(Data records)
━━━━━━
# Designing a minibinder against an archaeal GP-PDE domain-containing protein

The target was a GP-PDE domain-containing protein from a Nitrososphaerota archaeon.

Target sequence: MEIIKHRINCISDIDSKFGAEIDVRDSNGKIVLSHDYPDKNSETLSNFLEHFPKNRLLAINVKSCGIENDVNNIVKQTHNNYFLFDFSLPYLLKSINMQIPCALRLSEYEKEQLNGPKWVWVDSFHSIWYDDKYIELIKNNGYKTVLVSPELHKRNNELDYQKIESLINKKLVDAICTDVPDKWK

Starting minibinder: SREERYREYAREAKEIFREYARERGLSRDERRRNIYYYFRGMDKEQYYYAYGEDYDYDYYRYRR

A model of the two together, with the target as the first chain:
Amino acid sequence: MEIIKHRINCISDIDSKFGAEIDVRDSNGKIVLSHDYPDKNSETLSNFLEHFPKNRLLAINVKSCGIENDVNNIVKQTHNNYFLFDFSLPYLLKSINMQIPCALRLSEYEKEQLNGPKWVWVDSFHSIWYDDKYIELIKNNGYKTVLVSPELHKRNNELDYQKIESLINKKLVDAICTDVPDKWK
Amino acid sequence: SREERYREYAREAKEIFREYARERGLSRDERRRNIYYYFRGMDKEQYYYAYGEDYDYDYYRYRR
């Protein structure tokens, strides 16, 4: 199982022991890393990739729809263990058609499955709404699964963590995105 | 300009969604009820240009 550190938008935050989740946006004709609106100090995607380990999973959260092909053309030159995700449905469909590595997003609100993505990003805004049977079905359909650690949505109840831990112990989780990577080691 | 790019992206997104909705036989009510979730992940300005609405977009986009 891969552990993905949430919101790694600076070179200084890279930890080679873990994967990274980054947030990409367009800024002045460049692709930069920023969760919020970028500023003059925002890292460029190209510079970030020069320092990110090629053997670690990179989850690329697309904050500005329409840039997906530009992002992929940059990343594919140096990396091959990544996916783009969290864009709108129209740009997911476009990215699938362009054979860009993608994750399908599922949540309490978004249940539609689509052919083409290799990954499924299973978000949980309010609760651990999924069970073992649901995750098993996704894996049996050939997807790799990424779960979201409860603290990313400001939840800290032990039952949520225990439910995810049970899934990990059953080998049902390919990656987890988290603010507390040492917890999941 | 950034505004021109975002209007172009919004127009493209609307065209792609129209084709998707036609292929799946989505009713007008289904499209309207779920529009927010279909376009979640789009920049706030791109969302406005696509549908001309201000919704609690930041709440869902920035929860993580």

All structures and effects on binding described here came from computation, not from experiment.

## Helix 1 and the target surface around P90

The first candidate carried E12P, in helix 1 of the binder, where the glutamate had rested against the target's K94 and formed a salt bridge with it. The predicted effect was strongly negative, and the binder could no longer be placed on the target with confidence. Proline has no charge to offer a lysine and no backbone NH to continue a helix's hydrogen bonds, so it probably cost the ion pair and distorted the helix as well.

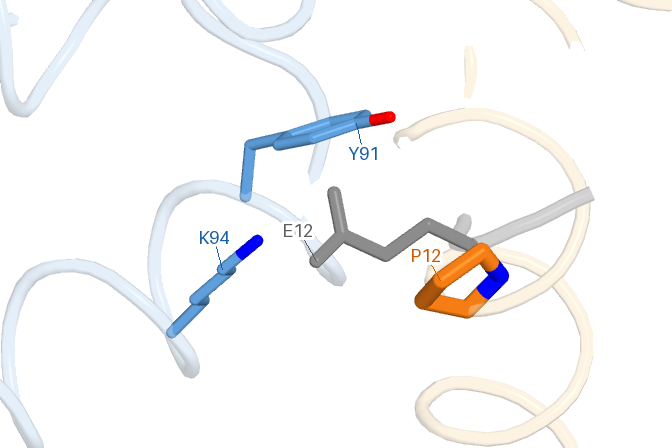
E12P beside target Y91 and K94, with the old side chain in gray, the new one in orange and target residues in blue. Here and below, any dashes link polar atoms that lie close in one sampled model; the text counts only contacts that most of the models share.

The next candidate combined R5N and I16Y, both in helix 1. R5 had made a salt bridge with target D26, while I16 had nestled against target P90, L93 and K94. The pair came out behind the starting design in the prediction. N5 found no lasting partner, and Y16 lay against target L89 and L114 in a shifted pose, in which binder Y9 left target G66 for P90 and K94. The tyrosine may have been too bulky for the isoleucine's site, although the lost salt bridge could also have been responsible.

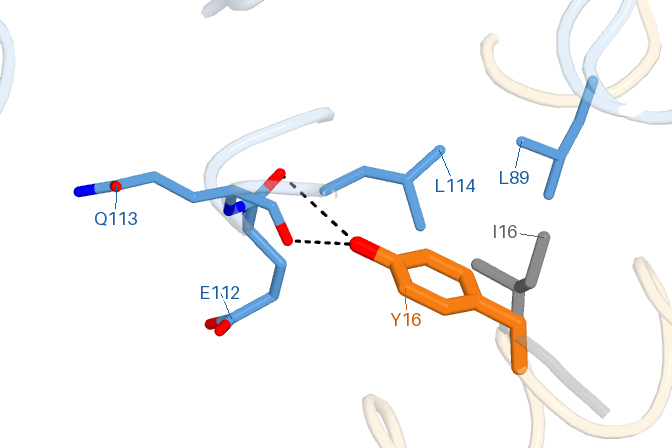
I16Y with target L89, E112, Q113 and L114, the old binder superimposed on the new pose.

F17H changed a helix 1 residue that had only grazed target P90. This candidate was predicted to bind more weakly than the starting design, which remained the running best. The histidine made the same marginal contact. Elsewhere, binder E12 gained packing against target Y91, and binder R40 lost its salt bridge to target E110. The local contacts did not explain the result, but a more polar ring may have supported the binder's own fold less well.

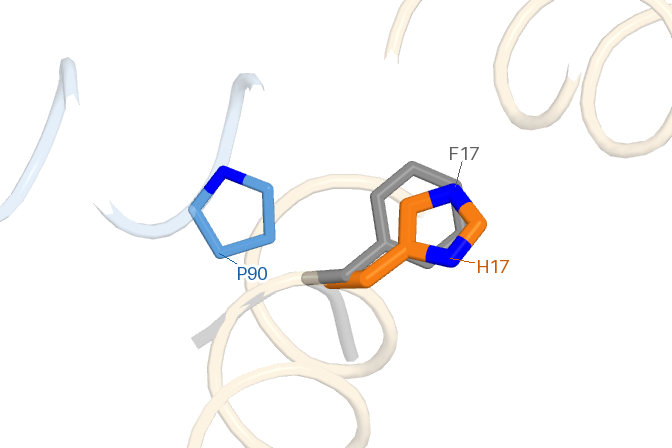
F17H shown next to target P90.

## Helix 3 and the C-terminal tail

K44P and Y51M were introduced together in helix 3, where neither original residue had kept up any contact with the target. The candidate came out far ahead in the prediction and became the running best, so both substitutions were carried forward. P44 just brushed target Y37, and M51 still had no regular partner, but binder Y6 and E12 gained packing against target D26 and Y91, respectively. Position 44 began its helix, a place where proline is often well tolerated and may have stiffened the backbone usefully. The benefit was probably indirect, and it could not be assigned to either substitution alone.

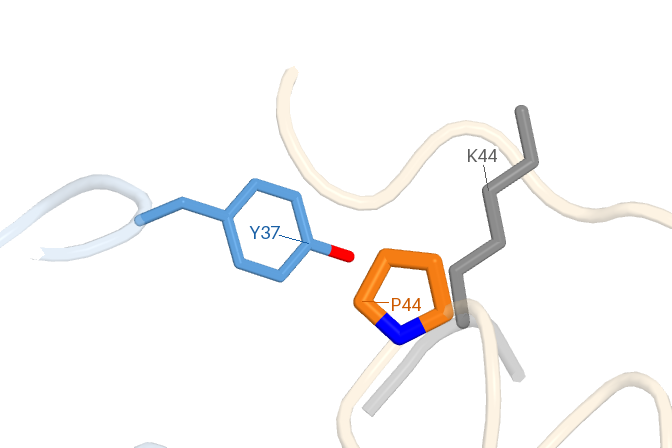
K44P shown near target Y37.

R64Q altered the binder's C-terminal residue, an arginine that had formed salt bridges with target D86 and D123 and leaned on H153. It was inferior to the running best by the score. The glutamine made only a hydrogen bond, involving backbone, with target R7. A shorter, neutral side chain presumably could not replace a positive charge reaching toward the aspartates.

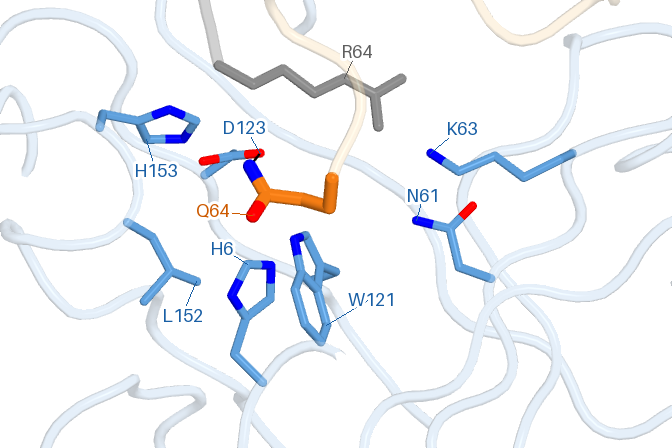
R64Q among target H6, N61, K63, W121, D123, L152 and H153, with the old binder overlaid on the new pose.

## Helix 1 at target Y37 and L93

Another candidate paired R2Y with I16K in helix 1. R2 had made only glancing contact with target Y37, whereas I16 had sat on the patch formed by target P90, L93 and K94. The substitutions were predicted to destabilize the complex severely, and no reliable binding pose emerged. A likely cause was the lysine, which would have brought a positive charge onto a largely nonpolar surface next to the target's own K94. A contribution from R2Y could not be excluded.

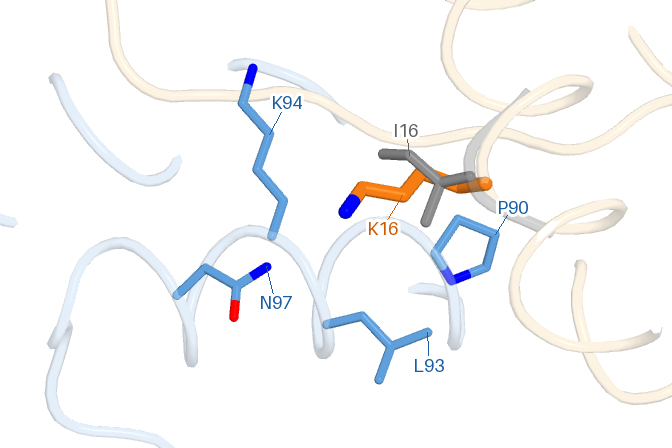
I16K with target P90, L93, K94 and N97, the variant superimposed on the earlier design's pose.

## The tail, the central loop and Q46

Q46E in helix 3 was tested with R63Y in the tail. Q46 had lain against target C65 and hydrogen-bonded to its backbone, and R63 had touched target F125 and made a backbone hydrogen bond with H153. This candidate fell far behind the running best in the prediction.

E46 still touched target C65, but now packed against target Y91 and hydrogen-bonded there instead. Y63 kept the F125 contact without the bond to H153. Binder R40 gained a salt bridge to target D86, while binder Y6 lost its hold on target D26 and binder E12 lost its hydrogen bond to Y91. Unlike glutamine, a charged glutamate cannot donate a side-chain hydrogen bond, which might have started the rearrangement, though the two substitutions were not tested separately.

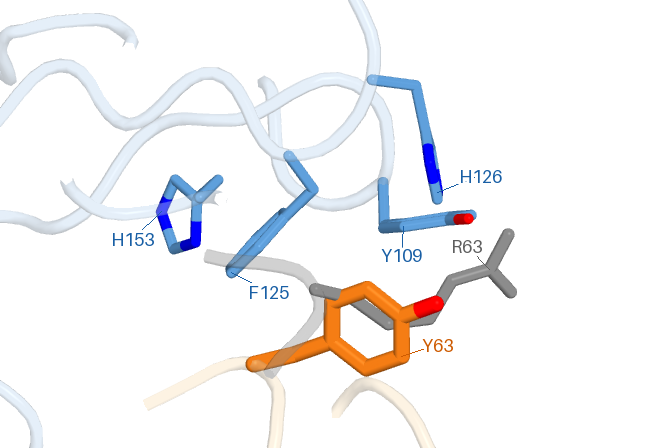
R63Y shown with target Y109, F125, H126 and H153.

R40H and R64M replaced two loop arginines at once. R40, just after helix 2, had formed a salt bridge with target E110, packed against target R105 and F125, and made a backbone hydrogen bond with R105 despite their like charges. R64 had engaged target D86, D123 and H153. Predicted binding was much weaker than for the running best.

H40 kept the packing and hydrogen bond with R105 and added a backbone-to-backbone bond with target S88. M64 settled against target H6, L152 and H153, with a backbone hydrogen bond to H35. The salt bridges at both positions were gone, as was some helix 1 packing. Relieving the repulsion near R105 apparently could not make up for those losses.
━━━━━━
Repeat each of the records exactly as written, except for the pictures, which are to be left out.

# Designing a minibinder against an archaeal GP-PDE domain-containing protein

The target was a GP-PDE domain-containing protein from a Nitrososphaerota archaeon.

Target sequence: MEIIKHRINCISDIDSKFGAEIDVRDSNGKIVLSHDYPDKNSETLSNFLEHFPKNRLLAINVKSCGIENDVNNIVKQTHNNYFLFDFSLPYLLKSINMQIPCALRLSEYEKEQLNGPKWVWVDSFHSIWYDDKYIELIKNNGYKTVLVSPELHKRNNELDYQKIESLINKKLVDAICTDVPDKWK

Starting minibinder: SREERYREYAREAKEIFREYARERGLSRDERRRNIYYYFRGMDKEQYYYAYGEDYDYDYYRYRR

A model of the two together, with the target as the first chain:
Amino acid sequence: MEIIKHRINCISDIDSKFGAEIDVRDSNGKIVLSHDYPDKNSETLSNFLEHFPKNRLLAINVKSCGIENDVNNIVKQTHNNYFLFDFSLPYLLKSINMQIPCALRLSEYEKEQLNGPKWVWVDSFHSIWYDDKYIELIKNNGYKTVLVSPELHKRNNELDYQKIESLINKKLVDAICTDVPDKWK
Amino acid sequence: SREERYREYAREAKEIFREYARERGLSRDERRRNIYYYFRGMDKEQYYYAYGEDYDYDYYRYRR
């Protein structure tokens, strides 16, 4: 199982022991890393990739729809263990058609499955709404699964963590995105 | 300009969604009820240009 550190938008935050989740946006004709609106100090995607380990999973959260092909053309030159995700449905469909590595997003609100993505990003805004049977079905359909650690949505109840831990112990989780990577080691 | 790019992206997104909705036989009510979730992940300005609405977009986009 891969552990993905949430919101790694600076070179200084890279930890080679873990994967990274980054947030990409367009800024002045460049692709930069920023969760919020970028500023003059925002890292460029190209510079970030020069320092990110090629053997670690990179989850690329697309904050500005329409840039997906530009992002992929940059990343594919140096990396091959990544996916783009969290864009709108129209740009997911476009990215699938362009054979860009993608994750399908599922949540309490978004249940539609689509052919083409290799990954499924299973978000949980309010609760651990999924069970073992649901995750098993996704894996049996050939997807790799990424779960979201409860603290990313400001939840800290032990039952949520225990439910995810049970899934990990059953080998049902390919990656987890988290603010507390040492917890999941 | 950034505004021109975002209007172009919004127009493209609307065209792609129209084709998707036609292929799946989505009713007008289904499209309207779920529009927010279909376009979640789009920049706030791109969302406005696509549908001309201000919704609690930041709440869902920035929860993580």

All structures and effects on binding described here came from computation, not from experiment.

## Helix 1 and the target surface around P90

The first candidate carried E12P, in helix 1 of the binder, where the glutamate had rested against the target's K94 and formed a salt bridge with it. The predicted effect was strongly negative, and the binder could no longer be placed on the target with confidence. Proline has no charge to offer a lysine and no backbone NH to continue a helix's hydrogen bonds, so it probably cost the ion pair and distorted the helix as well.

E12P beside target Y91 and K94, with the old side chain in gray, the new one in orange and target residues in blue. Here and below, any dashes link polar atoms that lie close in one sampled model; the text counts only contacts that most of the models share.

The next candidate combined R5N and I16Y, both in helix 1. R5 had made a salt bridge with target D26, while I16 had nestled against target P90, L93 and K94. The pair came out behind the starting design in the prediction. N5 found no lasting partner, and Y16 lay against target L89 and L114 in a shifted pose, in which binder Y9 left target G66 for P90 and K94. The tyrosine may have been too bulky for the isoleucine's site, although the lost salt bridge could also have been responsible.

I16Y with target L89, E112, Q113 and L114, the old binder superimposed on the new pose.

F17H changed a helix 1 residue that had only grazed target P90. This candidate was predicted to bind more weakly than the starting design, which remained the running best. The histidine made the same marginal contact. Elsewhere, binder E12 gained packing against target Y91, and binder R40 lost its salt bridge to target E110. The local contacts did not explain the result, but a more polar ring may have supported the binder's own fold less well.

F17H shown next to target P90.

## Helix 3 and the C-terminal tail

K44P and Y51M were introduced together in helix 3, where neither original residue had kept up any contact with the target. The candidate came out far ahead in the prediction and became the running best, so both substitutions were carried forward. P44 just brushed target Y37, and M51 still had no regular partner, but binder Y6 and E12 gained packing against target D26 and Y91, respectively. Position 44 began its helix, a place where proline is often well tolerated and may have stiffened the backbone usefully. The benefit was probably indirect, and it could not be assigned to either substitution alone.

K44P shown near target Y37.

R64Q altered the binder's C-terminal residue, an arginine that had formed salt bridges with target D86 and D123 and leaned on H153. It was inferior to the running best by the score. The glutamine made only a hydrogen bond, involving backbone, with target R7. A shorter, neutral side chain presumably could not replace a positive charge reaching toward the aspartates.

R64Q among target H6, N61, K63, W121, D123, L152 and H153, with the old binder overlaid on the new pose.

## Helix 1 at target Y37 and L93

Another candidate paired R2Y with I16K in helix 1. R2 had made only glancing contact with target Y37, whereas I16 had sat on the patch formed by target P90, L93 and K94. The substitutions were predicted to destabilize the complex severely, and no reliable binding pose emerged. A likely cause was the lysine, which would have brought a positive charge onto a largely nonpolar surface next to the target's own K94. A contribution from R2Y could not be excluded.

I16K with target P90, L93, K94 and N97, the variant superimposed on the earlier design's pose.

## The tail, the central loop and Q46

Q46E in helix 3 was tested with R63Y in the tail. Q46 had lain against target C65 and hydrogen-bonded to its backbone, and R63 had touched target F125 and made a backbone hydrogen bond with H153. This candidate fell far behind the running best in the prediction.

E46 still touched target C65, but now packed against target Y91 and hydrogen-bonded there instead. Y63 kept the F125 contact without the bond to H153. Binder R40 gained a salt bridge to target D86, while binder Y6 lost its hold on target D26 and binder E12 lost its hydrogen bond to Y91. Unlike glutamine, a charged glutamate cannot donate a side-chain hydrogen bond, which might have started the rearrangement, though the two substitutions were not tested separately.

R63Y shown with target Y109, F125, H126 and H153.

R40H and R64M replaced two loop arginines at once. R40, just after helix 2, had formed a salt bridge with target E110, packed against target R105 and F125, and made a backbone hydrogen bond with R105 despite their like charges. R64 had engaged target D86, D123 and H153. Predicted binding was much weaker than for the running best.

H40 kept the packing and hydrogen bond with R105 and added a backbone-to-backbone bond with target S88. M64 settled against target H6, L152 and H153, with a backbone hydrogen bond to H35. The salt bridges at both positions were gone, as was some helix 1 packing. Relieving the repulsion near R105 apparently could not make up for those losses.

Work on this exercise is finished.